We looked specifically at the case of Code for Romania, a civic tech nonprofit from 2016, which has the aim to equip both civil society and public sector in more high quality public services. For example, within education, healthcare, environmental, social services. They develop, host and maintain these services for the public sector. Sometimes they transfer it to these organizations as well. They have a very structured process in how to do this and how to identify the critical areas.

Which archetype to choose?

This is very dependent on who you are, where you are, etc. But one thing you should definitely start out with doing is look into your local area and your own nation. What initiatives are there? Who can you learn from? Who can you interact with? Who can you collaborate with? Who can you join forces with?

One thing we really noted among the cases and the interviews was this need for growing common institutional capabilities here, common capacities, joining forces, pooling resources, pooling knowledge, creating knowledge, addressing common challenges as the ones we’ve talked about today. And on a positive note, we also know that with this need, that there is a will, especially from the more capable organizations to support those less capable.

Here, the Association-based OSPOs really provided a great example, how the larger municipalities, those with stronger budgets and internal development resources, take a lead and drive the development, but also enable those less capable, but still as important, actors to join in, contribute, be it financially just or tag along, but also with important inputs on different use cases and so on.

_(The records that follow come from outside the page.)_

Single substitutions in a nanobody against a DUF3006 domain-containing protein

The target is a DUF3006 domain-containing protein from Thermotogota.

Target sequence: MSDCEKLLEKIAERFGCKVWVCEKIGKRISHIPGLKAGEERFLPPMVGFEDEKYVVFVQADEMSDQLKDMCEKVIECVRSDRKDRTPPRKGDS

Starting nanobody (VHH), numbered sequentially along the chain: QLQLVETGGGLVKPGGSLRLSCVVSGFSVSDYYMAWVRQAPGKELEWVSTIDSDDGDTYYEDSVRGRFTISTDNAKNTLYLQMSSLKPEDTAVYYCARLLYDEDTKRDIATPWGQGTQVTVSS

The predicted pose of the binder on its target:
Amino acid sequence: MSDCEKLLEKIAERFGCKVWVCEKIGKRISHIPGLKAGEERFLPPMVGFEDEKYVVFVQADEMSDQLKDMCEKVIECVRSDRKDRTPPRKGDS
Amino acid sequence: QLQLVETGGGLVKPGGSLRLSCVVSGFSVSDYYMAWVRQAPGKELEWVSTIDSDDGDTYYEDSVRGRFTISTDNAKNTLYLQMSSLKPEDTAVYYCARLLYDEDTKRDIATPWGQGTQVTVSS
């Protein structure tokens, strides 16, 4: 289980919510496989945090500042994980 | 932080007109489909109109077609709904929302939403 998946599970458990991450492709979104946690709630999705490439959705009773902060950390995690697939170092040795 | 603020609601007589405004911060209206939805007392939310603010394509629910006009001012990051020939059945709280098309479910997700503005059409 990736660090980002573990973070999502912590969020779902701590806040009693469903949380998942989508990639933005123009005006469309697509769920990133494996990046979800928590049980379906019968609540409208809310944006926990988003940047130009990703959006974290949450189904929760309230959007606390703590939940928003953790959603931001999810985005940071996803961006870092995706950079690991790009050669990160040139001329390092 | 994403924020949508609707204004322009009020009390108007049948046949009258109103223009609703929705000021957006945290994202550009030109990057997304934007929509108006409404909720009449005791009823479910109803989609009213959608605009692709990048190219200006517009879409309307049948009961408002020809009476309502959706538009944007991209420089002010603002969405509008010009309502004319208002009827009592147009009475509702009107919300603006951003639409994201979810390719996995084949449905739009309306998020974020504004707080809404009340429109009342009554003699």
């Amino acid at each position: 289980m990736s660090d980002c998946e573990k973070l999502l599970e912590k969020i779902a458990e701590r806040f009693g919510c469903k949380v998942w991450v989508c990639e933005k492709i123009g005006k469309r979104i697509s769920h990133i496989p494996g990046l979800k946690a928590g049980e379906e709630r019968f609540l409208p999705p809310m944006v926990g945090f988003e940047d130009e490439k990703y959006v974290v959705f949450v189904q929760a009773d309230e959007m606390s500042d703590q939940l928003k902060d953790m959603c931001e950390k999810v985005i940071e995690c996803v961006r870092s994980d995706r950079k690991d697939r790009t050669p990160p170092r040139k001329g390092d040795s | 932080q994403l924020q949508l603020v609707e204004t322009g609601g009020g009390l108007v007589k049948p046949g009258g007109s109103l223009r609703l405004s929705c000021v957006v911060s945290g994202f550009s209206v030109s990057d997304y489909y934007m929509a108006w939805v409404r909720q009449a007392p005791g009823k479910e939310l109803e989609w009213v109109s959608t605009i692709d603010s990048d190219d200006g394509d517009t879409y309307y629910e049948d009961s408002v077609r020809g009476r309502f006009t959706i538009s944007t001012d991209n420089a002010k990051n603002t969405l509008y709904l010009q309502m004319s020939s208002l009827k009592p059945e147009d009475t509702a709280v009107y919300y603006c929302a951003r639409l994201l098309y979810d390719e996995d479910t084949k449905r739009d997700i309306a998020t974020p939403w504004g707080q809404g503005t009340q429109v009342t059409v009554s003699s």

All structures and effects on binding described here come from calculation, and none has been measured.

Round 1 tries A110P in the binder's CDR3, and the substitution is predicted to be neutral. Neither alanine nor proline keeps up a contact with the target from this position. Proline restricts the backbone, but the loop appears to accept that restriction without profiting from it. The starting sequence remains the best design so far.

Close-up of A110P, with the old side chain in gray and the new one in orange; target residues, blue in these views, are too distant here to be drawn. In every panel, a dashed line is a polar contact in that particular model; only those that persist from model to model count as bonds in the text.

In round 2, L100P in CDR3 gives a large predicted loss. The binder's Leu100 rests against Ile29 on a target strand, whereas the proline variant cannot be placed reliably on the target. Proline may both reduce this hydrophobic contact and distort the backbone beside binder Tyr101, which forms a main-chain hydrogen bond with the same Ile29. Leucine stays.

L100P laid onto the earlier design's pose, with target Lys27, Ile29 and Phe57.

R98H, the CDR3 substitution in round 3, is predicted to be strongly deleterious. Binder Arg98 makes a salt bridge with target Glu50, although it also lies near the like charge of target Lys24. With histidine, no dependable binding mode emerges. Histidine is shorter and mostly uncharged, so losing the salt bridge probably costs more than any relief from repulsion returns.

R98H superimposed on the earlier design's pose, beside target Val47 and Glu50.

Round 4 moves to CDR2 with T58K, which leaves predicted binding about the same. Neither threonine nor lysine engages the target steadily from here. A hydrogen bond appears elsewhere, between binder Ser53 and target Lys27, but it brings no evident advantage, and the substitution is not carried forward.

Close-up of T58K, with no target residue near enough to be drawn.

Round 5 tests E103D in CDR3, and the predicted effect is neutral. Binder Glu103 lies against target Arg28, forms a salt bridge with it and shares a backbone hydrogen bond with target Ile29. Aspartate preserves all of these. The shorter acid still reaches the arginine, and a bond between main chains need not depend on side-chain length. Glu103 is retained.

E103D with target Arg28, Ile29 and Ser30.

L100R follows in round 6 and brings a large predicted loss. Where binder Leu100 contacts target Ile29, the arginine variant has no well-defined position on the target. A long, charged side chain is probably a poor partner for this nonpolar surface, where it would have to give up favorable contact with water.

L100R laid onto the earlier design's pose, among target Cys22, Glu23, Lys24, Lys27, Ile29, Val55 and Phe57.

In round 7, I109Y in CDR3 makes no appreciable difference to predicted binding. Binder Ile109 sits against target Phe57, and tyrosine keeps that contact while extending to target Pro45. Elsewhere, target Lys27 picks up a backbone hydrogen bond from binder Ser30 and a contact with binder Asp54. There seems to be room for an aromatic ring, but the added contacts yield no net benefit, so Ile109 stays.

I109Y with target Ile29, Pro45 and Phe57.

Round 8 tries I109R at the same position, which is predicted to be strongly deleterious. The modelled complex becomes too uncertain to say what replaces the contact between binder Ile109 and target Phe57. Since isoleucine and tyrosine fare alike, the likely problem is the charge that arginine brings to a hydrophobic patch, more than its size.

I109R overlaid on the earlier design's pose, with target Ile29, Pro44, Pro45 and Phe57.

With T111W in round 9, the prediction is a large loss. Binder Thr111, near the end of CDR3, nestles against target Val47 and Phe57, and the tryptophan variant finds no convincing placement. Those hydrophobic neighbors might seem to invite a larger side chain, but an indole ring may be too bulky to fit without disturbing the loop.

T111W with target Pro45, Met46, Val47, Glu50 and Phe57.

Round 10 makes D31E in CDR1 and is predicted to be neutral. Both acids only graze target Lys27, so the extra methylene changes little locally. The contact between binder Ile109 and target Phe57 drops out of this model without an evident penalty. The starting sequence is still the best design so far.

Collaboration needed cross-sector and cross-border

The archetype of Complementary support functions / Civil-society OSPOs highlights the potential of the other actors outside of the public sector stepping up. This is important in cases where Government may not have the will or resources to prioritize open source or digital transformation at large. Public sector organizations should hence strive to go outside of the public sector, include and talk to academia in terms of open science, knowledge transfer with the civic tech society, and interact with the industry who are leading the best practice and the development in terms of organizational use and consumption and collaboration, and especially sustainability. This is a collaboartive effort we need to do both on the international, national and local levels of society.

The OSPO - a policy enabler and change agent

To close and looking forward, the OSPO, as we can note, whatever name, is a support function, an enabler, and a change agent. It’s a driver of culture and organizational change, helping to address the fundamental fear and challenges that arise in people’s minds when they hear the word Open. Again, this is not unique for public sector in any way. Either way, these fears and concerns need to be met and acknowledged. Risks and costs need to be weigthed against the benefits and potential of going open. And the OSPO can really help provide you with the necessary tools and introducing the best practices.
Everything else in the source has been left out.